Quand la dématérialisation fabrique des sans-papiers : le combat des avocats contre l’ANEF
- Marc Mauco

- 6 déc. 2025
- 3 min de lecture
Depuis quelques années, une nouvelle catégorie de “sans-papiers” est en train de naître en France.
Non pas des personnes arrivées récemment, mais des hommes et des femmes installés depuis des années, qui travaillent, paient leurs impôts, élèvent leurs enfants et se retrouvent soudain en situation irrégulière pour une raison simple : le passage au tout-numérique dans les préfectures.

Une plateforme qui bugue, des vies qui basculent
En 2021, l’État a généralisé l’Administration numérique des étrangers en France (ANEF), une plateforme en ligne censée simplifier les demandes de titres de séjour. En théorie, un progrès, en pratique, une machine à fabriquer de l’exclusion.
Dix associations, dont Groupe SOS Solidarités, ont saisi le Conseil d’État pour dénoncer les “dysfonctionnements kafkaïens” de ce système : dossiers bloqués, impossibilité de valider une demande, documents perdus, absence de guichet alternatif, délais qui explosent. Résultat : des personnes qui vivaient et travaillaient légalement se retrouvent brutalement sans titre, donc en risque d’OQTF.
Les associations expliquent que ces anomalies empêchent l’accès au marché du travail, aggravent la précarité et mettent en difficulté les employeurs comme les salariés.
Le Conseil d’État rappelle l’État à l’ordre
Face à cette situation, plusieurs syndicats et associations dont la Cimade, la Ligue des droits de l’Homme et le Syndicat des avocats de France ont attaqué les textes imposant la dématérialisation. Le 3 juin 2022, le Conseil d’État leur a donné raison sur un point essentiel : l’État ne peut pas imposer exclusivement des démarches en ligne si cela empêche l’accès normal au service public et l’exercice effectif des droits.
Autrement dit :
Si la plateforme bloque, si les gens ne peuvent pas faire leurs démarches, l’État est en faute.

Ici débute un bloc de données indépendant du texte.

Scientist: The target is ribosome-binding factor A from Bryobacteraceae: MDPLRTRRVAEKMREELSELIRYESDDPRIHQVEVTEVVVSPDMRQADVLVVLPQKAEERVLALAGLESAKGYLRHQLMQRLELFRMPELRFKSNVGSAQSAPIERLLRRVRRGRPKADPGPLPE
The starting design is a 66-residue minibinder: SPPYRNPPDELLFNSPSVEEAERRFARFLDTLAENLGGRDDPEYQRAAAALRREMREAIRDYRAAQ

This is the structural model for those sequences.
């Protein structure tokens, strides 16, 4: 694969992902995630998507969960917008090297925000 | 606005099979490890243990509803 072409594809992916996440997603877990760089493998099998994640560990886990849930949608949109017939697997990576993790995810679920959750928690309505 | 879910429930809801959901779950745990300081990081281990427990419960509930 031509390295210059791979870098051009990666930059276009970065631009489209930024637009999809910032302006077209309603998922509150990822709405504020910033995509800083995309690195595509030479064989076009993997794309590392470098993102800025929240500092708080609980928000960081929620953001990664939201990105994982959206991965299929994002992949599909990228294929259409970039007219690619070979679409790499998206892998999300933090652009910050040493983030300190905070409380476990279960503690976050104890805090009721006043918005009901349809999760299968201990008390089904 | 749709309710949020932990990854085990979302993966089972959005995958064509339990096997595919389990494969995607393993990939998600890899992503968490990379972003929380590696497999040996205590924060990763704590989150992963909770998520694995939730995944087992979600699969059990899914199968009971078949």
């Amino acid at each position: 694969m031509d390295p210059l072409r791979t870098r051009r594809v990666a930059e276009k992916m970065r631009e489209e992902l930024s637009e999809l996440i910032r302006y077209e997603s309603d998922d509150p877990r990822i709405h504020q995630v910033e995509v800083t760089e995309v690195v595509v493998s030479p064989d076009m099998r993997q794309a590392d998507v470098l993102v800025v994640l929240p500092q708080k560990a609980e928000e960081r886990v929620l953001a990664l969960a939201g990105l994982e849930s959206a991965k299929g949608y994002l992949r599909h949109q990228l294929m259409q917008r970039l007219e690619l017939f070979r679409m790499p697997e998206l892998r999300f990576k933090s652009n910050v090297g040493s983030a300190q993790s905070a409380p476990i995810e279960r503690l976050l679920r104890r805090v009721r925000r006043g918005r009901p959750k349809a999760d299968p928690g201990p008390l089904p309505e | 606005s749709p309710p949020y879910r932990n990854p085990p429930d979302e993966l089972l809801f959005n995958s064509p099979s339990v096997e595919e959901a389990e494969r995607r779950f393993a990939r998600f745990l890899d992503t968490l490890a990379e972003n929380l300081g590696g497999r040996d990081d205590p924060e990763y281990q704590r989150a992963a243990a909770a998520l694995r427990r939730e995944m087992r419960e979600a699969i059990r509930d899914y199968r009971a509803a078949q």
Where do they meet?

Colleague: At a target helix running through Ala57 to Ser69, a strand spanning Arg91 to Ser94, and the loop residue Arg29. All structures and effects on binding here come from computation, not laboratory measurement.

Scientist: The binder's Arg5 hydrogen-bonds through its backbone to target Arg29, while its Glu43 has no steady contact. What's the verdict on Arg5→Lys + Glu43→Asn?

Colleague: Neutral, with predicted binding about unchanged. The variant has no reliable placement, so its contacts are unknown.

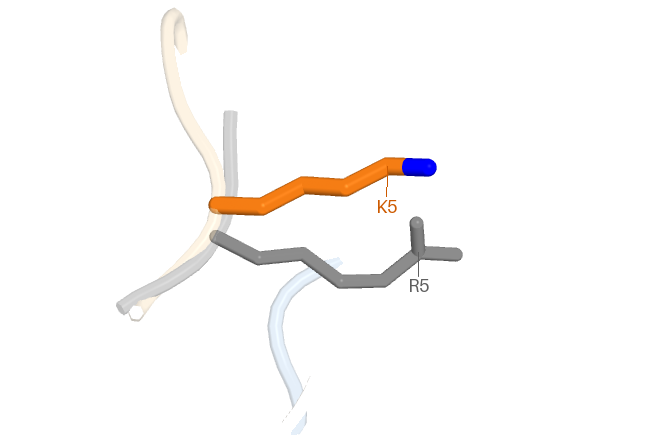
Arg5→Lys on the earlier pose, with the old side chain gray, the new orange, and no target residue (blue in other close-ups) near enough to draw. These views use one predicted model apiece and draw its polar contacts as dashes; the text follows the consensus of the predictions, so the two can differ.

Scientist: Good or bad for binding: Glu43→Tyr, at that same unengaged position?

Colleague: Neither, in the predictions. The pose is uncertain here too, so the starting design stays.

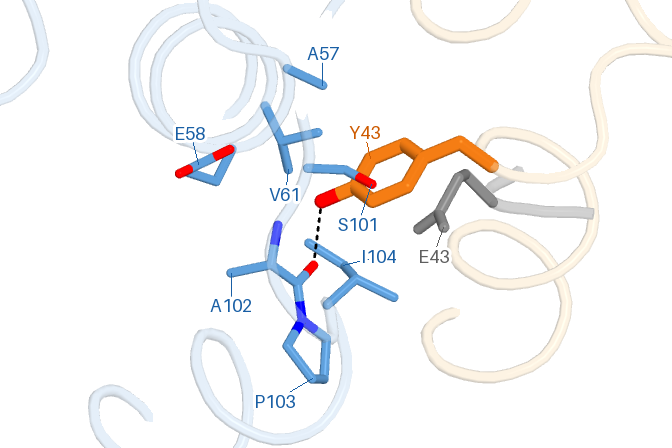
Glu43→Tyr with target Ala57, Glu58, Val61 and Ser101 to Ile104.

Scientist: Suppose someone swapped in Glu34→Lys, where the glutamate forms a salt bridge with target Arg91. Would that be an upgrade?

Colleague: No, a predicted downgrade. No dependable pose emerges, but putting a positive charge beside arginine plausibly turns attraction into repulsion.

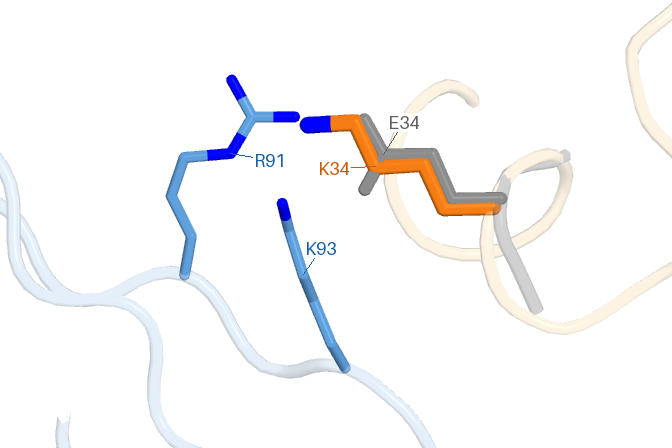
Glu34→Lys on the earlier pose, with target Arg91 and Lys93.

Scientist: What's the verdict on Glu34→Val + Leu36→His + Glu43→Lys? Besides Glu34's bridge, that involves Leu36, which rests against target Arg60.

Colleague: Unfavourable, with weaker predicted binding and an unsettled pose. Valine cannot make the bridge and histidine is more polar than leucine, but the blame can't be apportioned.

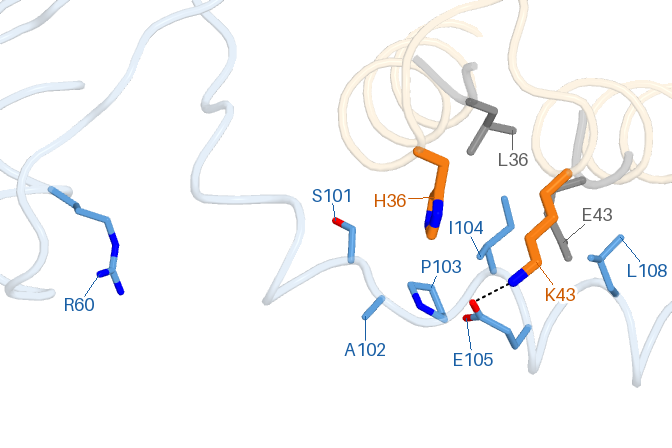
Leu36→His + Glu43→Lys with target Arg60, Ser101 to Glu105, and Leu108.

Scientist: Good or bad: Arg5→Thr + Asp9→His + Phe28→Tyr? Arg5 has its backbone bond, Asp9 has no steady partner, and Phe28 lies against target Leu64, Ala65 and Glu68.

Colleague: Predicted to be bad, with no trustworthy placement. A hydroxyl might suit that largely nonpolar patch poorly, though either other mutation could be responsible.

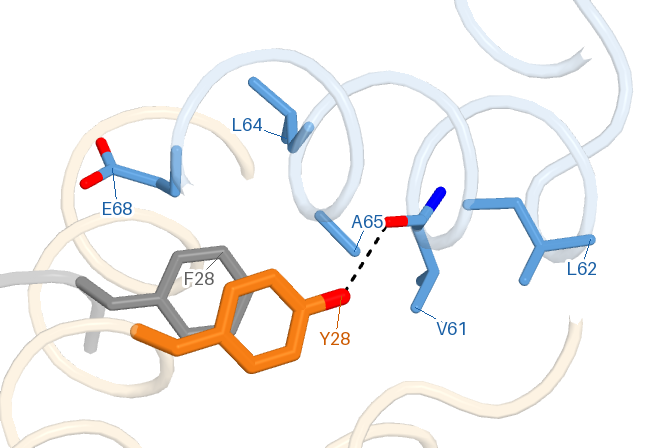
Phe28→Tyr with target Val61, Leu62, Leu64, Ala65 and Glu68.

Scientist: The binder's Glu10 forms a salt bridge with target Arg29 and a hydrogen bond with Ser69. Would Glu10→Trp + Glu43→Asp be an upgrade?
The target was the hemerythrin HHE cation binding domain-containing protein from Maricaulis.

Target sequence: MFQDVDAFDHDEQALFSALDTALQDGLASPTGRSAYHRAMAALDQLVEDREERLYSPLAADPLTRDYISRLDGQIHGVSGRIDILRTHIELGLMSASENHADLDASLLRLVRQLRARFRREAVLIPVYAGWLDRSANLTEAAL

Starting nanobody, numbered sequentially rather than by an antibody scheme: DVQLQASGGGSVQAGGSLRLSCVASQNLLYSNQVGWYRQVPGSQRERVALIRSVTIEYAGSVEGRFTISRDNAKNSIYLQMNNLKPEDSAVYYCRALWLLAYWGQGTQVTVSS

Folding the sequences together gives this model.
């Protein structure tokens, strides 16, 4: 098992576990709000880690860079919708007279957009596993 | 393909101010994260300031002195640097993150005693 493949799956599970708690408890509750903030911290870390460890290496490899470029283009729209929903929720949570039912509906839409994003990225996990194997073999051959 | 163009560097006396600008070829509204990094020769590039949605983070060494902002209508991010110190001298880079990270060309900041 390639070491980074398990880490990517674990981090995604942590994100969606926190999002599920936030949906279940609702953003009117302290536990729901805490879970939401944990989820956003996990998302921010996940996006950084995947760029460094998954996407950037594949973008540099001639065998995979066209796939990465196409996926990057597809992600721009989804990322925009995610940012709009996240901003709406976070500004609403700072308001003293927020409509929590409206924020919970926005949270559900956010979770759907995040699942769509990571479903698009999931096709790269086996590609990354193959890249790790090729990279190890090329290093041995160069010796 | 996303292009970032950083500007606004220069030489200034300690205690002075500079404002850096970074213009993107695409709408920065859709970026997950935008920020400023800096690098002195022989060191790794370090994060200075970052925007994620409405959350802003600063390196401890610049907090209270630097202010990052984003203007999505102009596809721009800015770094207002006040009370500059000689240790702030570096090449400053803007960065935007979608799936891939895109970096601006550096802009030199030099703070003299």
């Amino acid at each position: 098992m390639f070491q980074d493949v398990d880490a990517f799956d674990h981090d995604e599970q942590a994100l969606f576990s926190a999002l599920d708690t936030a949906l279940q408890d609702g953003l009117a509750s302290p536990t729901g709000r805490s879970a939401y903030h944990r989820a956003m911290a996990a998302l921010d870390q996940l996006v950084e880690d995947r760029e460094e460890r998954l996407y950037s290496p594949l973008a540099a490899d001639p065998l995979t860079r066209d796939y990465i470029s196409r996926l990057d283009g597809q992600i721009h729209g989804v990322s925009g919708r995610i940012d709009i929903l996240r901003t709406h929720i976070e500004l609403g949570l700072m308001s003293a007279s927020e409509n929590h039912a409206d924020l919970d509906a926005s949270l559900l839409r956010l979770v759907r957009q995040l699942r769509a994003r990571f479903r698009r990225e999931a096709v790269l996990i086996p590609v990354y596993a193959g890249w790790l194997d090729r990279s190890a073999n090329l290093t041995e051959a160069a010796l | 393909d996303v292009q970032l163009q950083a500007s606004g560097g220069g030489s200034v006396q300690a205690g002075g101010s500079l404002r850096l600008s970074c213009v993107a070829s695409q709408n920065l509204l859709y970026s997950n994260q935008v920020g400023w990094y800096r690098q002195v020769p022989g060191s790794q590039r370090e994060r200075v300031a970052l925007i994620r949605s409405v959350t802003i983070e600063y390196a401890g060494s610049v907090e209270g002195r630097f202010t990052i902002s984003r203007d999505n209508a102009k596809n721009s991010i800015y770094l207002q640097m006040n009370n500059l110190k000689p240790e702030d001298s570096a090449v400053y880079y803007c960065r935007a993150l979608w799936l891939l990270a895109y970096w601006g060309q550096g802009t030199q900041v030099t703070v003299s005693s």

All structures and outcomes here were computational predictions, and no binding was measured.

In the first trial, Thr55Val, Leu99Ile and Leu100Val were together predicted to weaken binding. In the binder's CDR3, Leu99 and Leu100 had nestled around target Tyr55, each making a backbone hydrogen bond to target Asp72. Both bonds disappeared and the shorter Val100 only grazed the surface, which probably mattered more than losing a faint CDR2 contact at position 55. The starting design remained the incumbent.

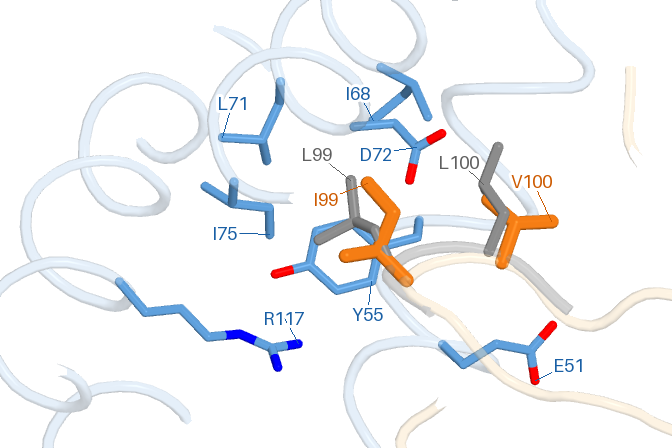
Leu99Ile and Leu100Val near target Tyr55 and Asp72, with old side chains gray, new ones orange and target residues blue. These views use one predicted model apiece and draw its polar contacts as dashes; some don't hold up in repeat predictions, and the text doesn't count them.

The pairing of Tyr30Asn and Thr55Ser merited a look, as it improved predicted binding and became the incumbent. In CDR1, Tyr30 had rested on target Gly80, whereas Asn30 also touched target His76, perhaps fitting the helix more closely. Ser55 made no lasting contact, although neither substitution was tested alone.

Malgré cela, des préfectures continuent de renvoyer systématiquement vers l’ANEF, sans proposer de guichet alternatif. Des recours ont à nouveau été déposés, notamment en Seine-et-Marne, où le tribunal administratif a été saisi pour contester cette pratique.
Les avocats en première ligne
Derrière ces contentieux, on retrouve toujours les mêmes acteurs :
des avocats spécialisés en droit des étrangers,
des associations,
des collectifs citoyens.
Ils ne défendent pas seulement des “cas individuels”.Ils défendent un principe simple :
Personne ne doit devenir “sans-papiers” à cause d’un bug informatique.
Les avocats accompagnent :
des salariés en CDI qui ne peuvent plus se faire renouveler leur titre,
des parents d’enfants scolarisés dont le dossier est “en attente informatique”,
des personnes qui ont rempli toutes les conditions légales, mais que le système bloque.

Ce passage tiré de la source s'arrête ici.